African Economic Outlook 2015 Regional Development and Spatial Inclusion

African Economic Outlook 2015 Regional Development and Spatial Inclusion

Author: African Development Bank

Publisher: OECD Publishing

Published: 2015-05-25

Total Pages: 397

ISBN-13: 926423330X

DOWNLOAD EBOOK

The African Economic Outlook 2015 analyses Africa’s growing role in the world economy and predicts the continent’s two-year prospects in crucial areas: macroeconomics, financing, trade policies and regional integration, human development, and governance.


Improving Basic Services for the Bottom Forty Percent

Improving Basic Services for the Bottom Forty Percent

Author: Qaiser M Khan

Publisher: World Bank Publications

Published: 2014-09-18

Total Pages: 139

ISBN-13: 1464803315

DOWNLOAD EBOOK

Ethiopia’s model for delivering basic services appears to be succeeding and to confirm that services improve when service providers are more accountable to citizens.

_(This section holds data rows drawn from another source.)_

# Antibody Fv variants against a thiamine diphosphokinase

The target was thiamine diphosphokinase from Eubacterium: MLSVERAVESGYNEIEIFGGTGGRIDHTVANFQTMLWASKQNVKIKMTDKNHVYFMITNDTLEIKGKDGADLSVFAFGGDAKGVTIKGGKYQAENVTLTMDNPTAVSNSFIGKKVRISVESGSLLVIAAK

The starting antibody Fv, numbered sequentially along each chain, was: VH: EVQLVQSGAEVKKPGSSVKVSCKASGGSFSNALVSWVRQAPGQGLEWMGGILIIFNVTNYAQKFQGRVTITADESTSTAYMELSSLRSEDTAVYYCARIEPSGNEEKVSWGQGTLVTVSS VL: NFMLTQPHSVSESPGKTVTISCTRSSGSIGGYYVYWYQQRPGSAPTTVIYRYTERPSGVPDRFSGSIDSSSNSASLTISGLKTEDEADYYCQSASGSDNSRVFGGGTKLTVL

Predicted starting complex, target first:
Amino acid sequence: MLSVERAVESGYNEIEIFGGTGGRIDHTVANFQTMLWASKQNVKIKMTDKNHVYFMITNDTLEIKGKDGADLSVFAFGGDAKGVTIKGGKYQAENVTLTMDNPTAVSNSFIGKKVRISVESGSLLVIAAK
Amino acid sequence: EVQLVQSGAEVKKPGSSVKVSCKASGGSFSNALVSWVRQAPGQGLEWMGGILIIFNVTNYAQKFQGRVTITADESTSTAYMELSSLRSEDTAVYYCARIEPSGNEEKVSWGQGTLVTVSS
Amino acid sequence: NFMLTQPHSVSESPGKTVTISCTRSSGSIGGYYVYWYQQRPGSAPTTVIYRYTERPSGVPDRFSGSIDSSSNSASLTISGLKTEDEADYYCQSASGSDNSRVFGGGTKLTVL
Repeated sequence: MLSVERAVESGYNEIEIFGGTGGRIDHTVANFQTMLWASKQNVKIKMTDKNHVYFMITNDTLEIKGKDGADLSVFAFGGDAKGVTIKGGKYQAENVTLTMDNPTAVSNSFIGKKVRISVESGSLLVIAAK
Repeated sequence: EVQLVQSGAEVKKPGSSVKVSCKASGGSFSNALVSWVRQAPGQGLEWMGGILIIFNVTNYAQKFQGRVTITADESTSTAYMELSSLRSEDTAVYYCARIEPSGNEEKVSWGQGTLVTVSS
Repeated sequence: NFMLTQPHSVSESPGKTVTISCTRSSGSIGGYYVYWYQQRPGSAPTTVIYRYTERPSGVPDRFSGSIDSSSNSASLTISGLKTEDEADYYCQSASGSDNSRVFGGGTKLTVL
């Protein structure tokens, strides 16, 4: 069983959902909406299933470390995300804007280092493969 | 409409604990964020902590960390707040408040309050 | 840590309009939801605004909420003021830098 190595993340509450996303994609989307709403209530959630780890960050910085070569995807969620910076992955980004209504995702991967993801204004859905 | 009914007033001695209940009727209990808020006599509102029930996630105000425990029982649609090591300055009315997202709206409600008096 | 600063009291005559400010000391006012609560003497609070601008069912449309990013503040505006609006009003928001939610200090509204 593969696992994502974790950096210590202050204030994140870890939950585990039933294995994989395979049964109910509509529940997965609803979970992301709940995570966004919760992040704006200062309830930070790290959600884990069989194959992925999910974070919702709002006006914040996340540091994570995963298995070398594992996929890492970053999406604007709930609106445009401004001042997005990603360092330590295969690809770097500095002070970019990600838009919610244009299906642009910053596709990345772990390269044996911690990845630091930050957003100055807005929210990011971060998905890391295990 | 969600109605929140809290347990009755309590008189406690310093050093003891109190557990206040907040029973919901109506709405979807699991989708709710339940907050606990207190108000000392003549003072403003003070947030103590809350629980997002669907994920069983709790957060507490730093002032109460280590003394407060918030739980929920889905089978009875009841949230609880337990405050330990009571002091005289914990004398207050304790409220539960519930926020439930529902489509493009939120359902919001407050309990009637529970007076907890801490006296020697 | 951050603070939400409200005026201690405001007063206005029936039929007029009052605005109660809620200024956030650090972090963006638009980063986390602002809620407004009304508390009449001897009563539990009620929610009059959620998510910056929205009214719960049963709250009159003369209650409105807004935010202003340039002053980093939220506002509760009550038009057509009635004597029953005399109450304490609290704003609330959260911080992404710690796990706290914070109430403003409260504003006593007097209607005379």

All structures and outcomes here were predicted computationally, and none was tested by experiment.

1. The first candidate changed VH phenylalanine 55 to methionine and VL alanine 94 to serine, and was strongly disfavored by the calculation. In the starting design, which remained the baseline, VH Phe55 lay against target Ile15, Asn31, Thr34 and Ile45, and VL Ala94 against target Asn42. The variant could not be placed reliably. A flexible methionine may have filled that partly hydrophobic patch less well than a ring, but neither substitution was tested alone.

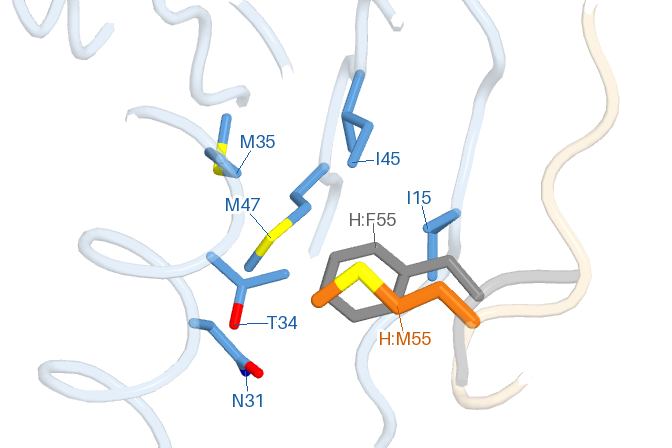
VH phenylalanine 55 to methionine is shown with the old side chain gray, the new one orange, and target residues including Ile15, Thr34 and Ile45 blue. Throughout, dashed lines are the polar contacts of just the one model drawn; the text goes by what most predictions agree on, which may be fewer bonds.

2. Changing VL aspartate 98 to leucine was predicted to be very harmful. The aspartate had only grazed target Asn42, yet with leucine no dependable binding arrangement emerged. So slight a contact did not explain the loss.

The approach chosen in Ethiopia is pro-poor with the bottom 40 percent benefiting relatively more. The approach is also reducing other disparities including gender and historic.

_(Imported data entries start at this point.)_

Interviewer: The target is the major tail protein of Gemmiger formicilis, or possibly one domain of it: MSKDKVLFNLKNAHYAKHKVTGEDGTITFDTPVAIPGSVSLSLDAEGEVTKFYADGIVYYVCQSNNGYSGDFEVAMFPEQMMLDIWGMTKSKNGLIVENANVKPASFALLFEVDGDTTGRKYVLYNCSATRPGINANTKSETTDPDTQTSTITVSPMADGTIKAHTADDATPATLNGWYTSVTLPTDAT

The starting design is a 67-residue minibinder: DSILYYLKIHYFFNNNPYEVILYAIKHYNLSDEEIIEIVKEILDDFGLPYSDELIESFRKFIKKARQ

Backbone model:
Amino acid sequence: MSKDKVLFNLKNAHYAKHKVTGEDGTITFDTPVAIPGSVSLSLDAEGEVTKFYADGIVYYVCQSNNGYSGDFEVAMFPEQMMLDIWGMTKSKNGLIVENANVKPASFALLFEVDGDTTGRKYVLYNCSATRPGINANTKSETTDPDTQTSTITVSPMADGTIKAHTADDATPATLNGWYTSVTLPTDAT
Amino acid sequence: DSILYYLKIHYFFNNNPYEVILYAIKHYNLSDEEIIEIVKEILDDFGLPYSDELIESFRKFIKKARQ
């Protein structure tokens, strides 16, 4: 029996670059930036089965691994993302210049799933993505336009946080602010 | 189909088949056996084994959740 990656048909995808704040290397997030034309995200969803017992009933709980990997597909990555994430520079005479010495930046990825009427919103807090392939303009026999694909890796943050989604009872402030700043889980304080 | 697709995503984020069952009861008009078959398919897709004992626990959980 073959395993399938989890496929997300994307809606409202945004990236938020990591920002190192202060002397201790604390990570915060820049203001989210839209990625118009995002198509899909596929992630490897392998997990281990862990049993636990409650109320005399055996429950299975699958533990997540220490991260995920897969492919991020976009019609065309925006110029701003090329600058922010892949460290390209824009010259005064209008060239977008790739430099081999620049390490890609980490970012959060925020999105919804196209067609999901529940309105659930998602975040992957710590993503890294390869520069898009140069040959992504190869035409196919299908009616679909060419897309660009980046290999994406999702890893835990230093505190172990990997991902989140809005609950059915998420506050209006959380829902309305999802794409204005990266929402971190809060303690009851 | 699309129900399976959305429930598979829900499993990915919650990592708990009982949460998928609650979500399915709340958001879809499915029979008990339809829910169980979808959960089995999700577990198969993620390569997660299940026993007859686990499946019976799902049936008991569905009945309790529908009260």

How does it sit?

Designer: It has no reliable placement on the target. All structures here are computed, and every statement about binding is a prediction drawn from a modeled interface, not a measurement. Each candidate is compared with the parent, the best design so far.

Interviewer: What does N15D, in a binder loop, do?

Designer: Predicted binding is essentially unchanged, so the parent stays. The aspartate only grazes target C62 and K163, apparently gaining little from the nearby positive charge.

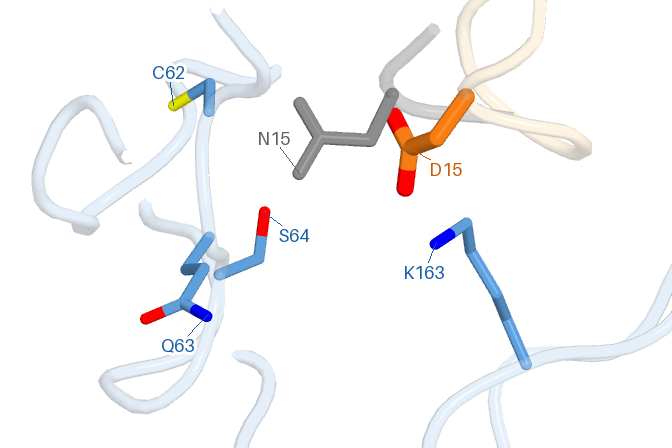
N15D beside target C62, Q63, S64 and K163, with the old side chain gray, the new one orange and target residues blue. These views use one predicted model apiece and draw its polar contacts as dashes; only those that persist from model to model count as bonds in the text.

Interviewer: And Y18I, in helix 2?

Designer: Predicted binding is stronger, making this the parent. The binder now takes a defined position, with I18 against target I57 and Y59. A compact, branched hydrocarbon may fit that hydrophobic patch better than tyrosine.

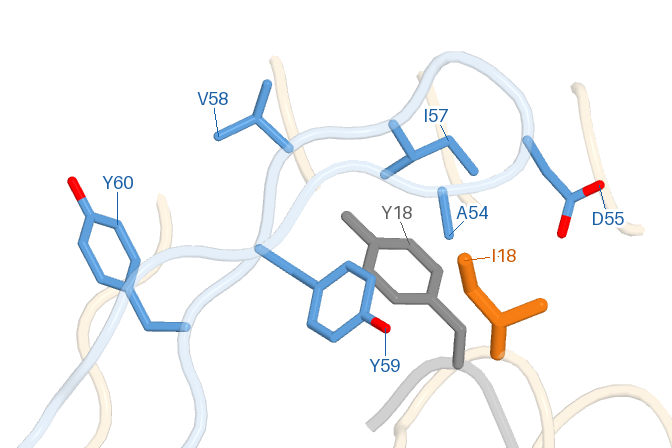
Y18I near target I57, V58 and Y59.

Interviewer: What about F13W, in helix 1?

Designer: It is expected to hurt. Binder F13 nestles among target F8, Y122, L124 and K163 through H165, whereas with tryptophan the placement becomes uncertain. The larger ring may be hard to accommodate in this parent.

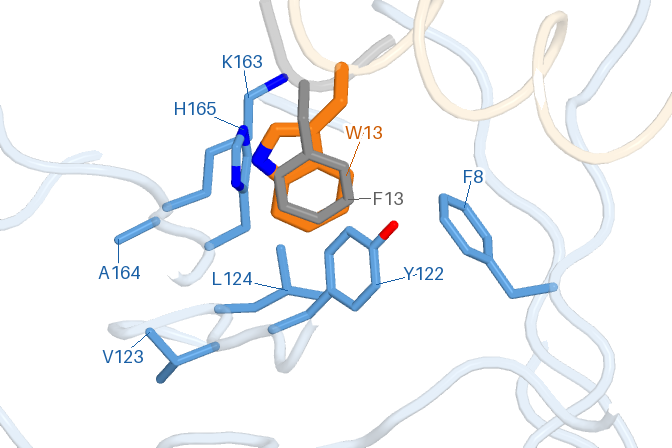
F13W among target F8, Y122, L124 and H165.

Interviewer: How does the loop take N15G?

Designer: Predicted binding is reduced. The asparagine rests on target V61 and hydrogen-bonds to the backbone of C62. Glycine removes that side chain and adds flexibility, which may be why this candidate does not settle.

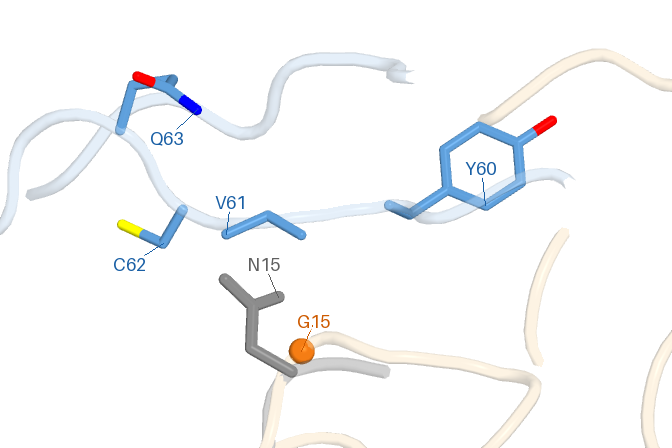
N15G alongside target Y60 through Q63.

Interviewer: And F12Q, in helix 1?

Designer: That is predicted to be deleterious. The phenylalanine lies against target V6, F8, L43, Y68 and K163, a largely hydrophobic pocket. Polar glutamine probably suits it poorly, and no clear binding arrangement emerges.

Decentralization and Popular Democracy

Decentralization and Popular Democracy

Author: Jean-Paul Faguet

Publisher: University of Michigan Press

Published: 2012-06-04

Total Pages: 373

ISBN-13: 0472118196

DOWNLOAD EBOOK

Faguet identifies the factors that determine the outcomes of national decentralization on the local level


Poverty and Shared Prosperity 2020

Poverty and Shared Prosperity 2020

Author: World Bank

Publisher: World Bank Publications

Published: 2020-12-23

Total Pages: 288

ISBN-13: 1464816034

DOWNLOAD EBOOK

This edition of the biennial Poverty and Shared Prosperity report brings sobering news. The COVID-19 (coronavirus) pandemic and its associated economic crisis, compounded by the effects of armed conflict and climate change, are reversing hard-won gains in poverty reduction and shared prosperity. The fight to end poverty has suffered its worst setback in decades after more than 20 years of progress. The goal of ending extreme poverty by 2030, already at risk before the pandemic, is now beyond reach in the absence of swift, significant, and sustained action, and the objective of advancing shared prosperity—raising the incomes of the poorest 40 percent in each country—will be much more difficult. Poverty and Shared Prosperity 2020: Reversals of Fortune presents new estimates of COVID-19's impacts on global poverty and shared prosperity. Harnessing fresh data from frontline surveys and economic simulations, it shows that pandemic-related job losses and deprivation worldwide are hitting already poor and vulnerable people hard, while also shifting the profile of global poverty to include millions of 'new poor.' Original analysis included in the report shows that the new poor are more urban, better educated, and less likely to work in agriculture than those living in extreme poverty before COVID-19. It also gives new estimates of the impact of conflict and climate change, and how they overlap. These results are important for targeting policies to safeguard lives and livelihoods. It shows how some countries are acting to reverse the crisis, protect those most vulnerable, and promote a resilient recovery. These findings call for urgent action. If the global response fails the world's poorest and most vulnerable people now, the losses they have experienced to date will be minimal compared with what lies ahead. Success over the long term will require much more than stopping COVID-19. As efforts to curb the disease and its economic fallout intensify, the interrupted development agenda in low- and middle-income countries must be put back on track. Recovering from today's reversals of fortune requires tackling the economic crisis unleashed by COVID-19 with a commitment proportional to the crisis itself. In doing so, countries can also plant the seeds for dealing with the long-term development challenges of promoting inclusive growth, capital accumulation, and risk prevention—particularly the risks of conflict and climate change.


Communities in Action

Communities in Action

Author: National Academies of Sciences, Engineering, and Medicine

Publisher: National Academies Press

Published: 2017-04-27

Total Pages: 583

ISBN-13: 0309452961

DOWNLOAD EBOOK

In the United States, some populations suffer from far greater disparities in health than others. Those disparities are caused not only by fundamental differences in health status across segments of the population, but also because of inequities in factors that impact health status, so-called determinants of health. Only part of an individual's health status depends on his or her behavior and choice; community-wide problems like poverty, unemployment, poor education, inadequate housing, poor public transportation, interpersonal violence, and decaying neighborhoods also contribute to health inequities, as well as the historic and ongoing interplay of structures, policies, and norms that shape lives. When these factors are not optimal in a community, it does not mean they are intractable: such inequities can be mitigated by social policies that can shape health in powerful ways. Communities in Action: Pathways to Health Equity seeks to delineate the causes of and the solutions to health inequities in the United States. This report focuses on what communities can do to promote health equity, what actions are needed by the many and varied stakeholders that are part of communities or support them, as well as the root causes and structural barriers that need to be overcome.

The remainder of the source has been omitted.